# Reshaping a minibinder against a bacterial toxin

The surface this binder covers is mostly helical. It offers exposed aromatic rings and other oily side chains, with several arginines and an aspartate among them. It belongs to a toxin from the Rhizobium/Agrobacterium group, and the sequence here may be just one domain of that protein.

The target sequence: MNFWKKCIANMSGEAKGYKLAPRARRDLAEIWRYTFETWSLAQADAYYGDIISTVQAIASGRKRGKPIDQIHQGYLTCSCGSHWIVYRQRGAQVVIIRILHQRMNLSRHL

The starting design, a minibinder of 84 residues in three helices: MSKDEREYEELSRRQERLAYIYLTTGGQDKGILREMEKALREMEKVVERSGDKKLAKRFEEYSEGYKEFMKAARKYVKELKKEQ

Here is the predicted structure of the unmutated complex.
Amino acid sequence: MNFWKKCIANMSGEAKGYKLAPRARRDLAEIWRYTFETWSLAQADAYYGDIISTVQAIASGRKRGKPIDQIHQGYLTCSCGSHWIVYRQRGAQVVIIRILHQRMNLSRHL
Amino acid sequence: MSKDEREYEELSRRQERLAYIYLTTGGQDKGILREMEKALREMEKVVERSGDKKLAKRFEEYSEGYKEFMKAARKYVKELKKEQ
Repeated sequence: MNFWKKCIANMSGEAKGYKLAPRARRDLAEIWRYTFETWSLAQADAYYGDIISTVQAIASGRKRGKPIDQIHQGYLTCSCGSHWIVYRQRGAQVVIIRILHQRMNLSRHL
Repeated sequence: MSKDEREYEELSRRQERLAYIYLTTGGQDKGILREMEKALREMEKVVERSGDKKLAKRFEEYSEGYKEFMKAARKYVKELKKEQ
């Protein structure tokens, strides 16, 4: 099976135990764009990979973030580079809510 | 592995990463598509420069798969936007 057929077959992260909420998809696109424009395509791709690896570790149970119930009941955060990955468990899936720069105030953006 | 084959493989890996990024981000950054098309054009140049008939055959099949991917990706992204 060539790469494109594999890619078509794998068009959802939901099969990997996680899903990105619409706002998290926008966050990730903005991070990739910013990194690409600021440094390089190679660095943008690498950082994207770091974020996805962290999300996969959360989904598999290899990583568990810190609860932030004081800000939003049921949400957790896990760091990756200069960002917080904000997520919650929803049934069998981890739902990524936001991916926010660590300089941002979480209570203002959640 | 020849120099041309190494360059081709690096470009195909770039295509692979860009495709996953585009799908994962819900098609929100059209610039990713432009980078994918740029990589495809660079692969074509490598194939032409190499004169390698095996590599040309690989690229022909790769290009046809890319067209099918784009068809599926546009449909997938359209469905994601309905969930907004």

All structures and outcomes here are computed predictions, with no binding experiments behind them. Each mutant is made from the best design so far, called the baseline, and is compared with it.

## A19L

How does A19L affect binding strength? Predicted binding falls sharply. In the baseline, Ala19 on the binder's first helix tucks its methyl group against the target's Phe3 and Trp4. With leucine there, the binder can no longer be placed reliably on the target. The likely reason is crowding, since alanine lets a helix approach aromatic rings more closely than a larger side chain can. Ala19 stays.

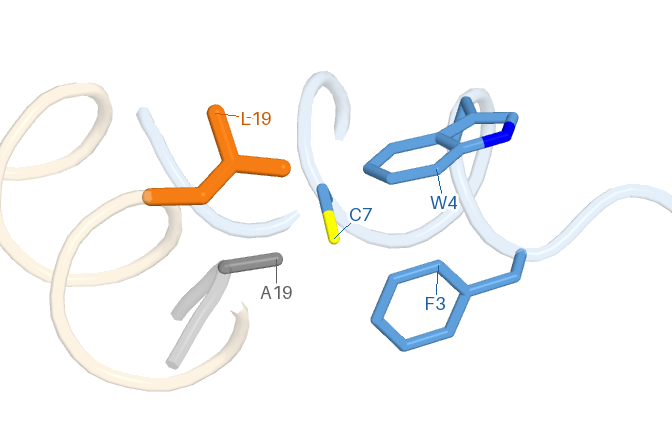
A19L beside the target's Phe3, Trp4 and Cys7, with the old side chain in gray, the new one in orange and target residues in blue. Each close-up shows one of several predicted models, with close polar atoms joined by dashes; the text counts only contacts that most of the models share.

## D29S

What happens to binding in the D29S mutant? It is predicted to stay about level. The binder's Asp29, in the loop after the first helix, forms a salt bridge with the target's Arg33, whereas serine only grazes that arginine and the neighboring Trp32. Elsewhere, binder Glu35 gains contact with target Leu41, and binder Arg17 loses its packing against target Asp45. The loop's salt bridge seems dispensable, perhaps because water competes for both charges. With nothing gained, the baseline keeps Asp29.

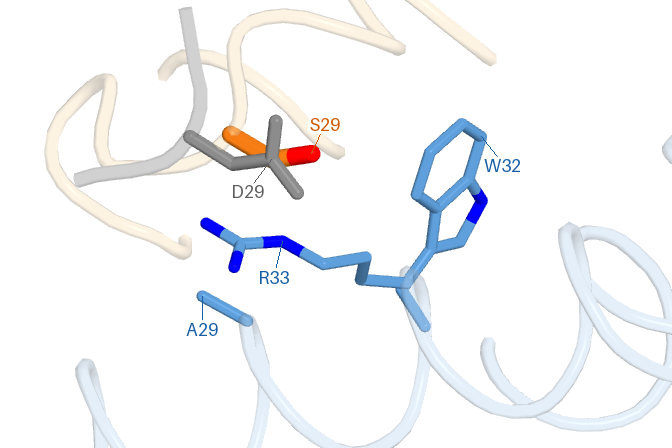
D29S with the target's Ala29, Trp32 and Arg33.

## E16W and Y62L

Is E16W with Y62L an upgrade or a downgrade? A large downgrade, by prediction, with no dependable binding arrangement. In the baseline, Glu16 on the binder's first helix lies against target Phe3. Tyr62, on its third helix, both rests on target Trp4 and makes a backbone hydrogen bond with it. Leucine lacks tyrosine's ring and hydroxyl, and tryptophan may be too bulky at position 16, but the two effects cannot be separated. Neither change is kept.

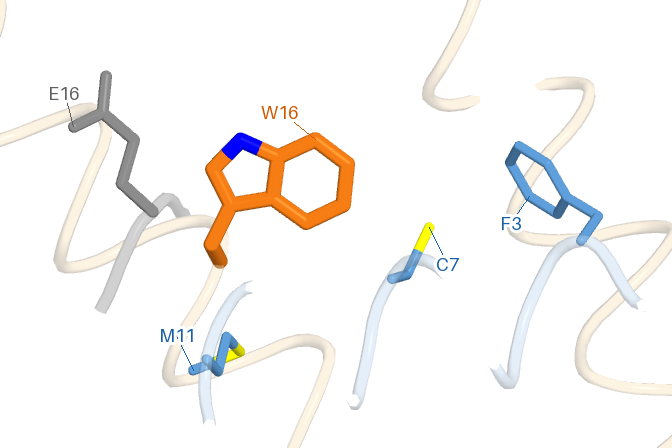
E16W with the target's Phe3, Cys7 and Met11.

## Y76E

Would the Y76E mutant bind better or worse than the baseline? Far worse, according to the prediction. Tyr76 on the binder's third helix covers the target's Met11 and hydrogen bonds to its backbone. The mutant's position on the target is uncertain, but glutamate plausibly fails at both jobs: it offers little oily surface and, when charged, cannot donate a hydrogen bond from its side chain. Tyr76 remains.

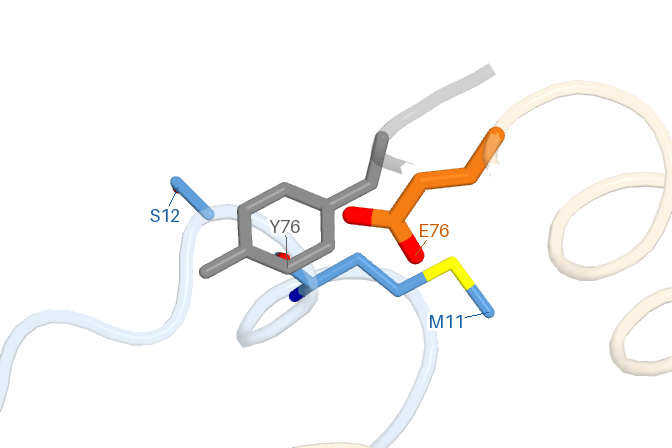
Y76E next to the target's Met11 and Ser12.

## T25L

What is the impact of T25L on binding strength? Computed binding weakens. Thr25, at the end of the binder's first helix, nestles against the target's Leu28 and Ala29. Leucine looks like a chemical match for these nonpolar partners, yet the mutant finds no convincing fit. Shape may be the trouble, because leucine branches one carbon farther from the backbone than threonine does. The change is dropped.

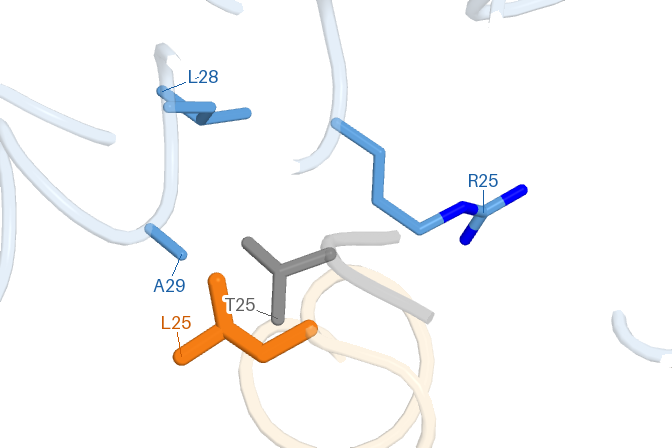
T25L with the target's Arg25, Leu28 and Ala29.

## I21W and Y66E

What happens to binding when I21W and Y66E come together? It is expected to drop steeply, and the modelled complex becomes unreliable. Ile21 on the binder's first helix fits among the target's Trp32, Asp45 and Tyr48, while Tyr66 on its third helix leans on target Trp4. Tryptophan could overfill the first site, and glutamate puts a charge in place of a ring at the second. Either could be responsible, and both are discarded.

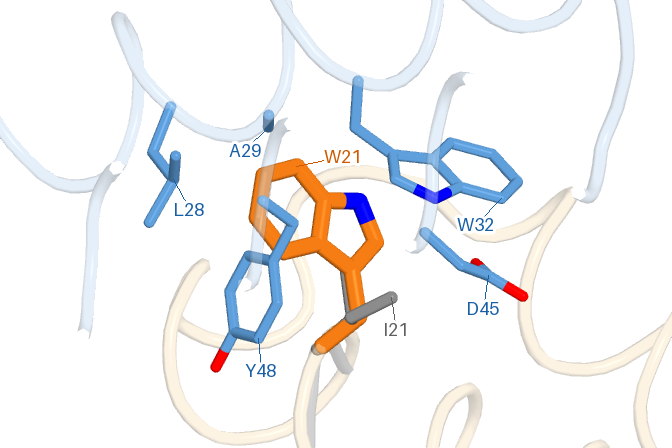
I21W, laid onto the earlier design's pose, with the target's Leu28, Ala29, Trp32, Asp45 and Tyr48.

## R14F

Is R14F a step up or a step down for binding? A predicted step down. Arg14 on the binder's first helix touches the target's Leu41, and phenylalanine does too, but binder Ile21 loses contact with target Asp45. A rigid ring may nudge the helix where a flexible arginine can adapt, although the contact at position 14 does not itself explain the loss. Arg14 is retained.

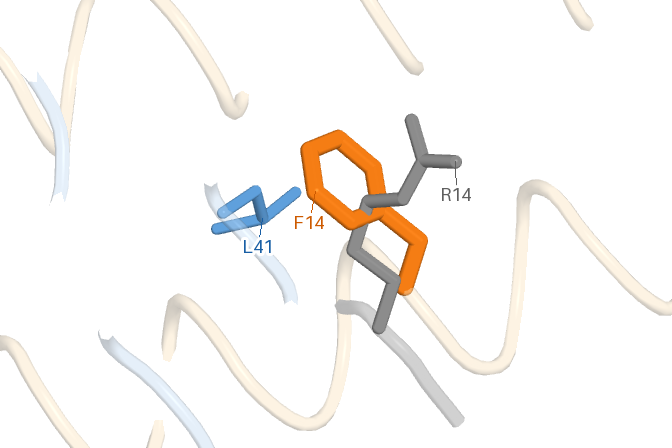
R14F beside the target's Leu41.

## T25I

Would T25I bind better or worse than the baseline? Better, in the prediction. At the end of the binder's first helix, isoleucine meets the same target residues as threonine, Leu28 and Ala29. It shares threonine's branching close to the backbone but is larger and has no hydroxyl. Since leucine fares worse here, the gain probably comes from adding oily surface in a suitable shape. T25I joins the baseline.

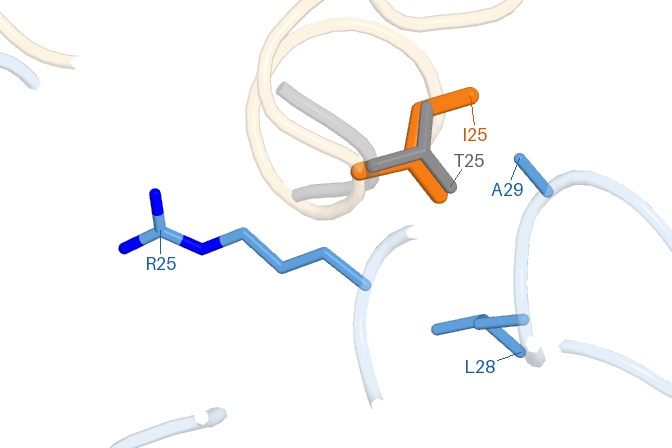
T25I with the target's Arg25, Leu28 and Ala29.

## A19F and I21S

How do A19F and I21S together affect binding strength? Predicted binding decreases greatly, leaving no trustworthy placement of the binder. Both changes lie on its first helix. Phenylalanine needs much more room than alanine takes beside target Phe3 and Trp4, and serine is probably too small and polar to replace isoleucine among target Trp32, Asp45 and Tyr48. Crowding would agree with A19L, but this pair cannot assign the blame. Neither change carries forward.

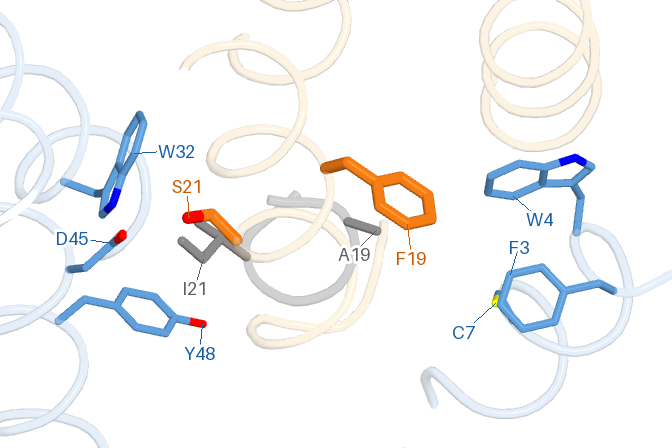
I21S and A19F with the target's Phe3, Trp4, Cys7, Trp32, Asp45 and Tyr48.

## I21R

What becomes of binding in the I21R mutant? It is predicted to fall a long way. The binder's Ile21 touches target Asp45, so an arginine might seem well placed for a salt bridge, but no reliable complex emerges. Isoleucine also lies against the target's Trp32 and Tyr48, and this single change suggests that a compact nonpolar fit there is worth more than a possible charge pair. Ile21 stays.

§ INSTRUCTIONS FOR THE TASK: Extract all lines from the data in which "rings" is found.

§ FINISHED EXERCISE:
The surface this binder covers is mostly helical. It offers exposed aromatic rings and other oily side chains, with several arginines and an aspartate among them. It belongs to a toxin from the Rhizobium/Agrobacterium group, and the sequence here may be just one domain of that protein.
How does A19L affect binding strength? Predicted binding falls sharply. In the baseline, Ala19 on the binder's first helix tucks its methyl group against the target's Phe3 and Trp4. With leucine there, the binder can no longer be placed reliably on the target. The likely reason is crowding, since alanine lets a helix approach aromatic rings more closely than a larger side chain can. Ala19 stays.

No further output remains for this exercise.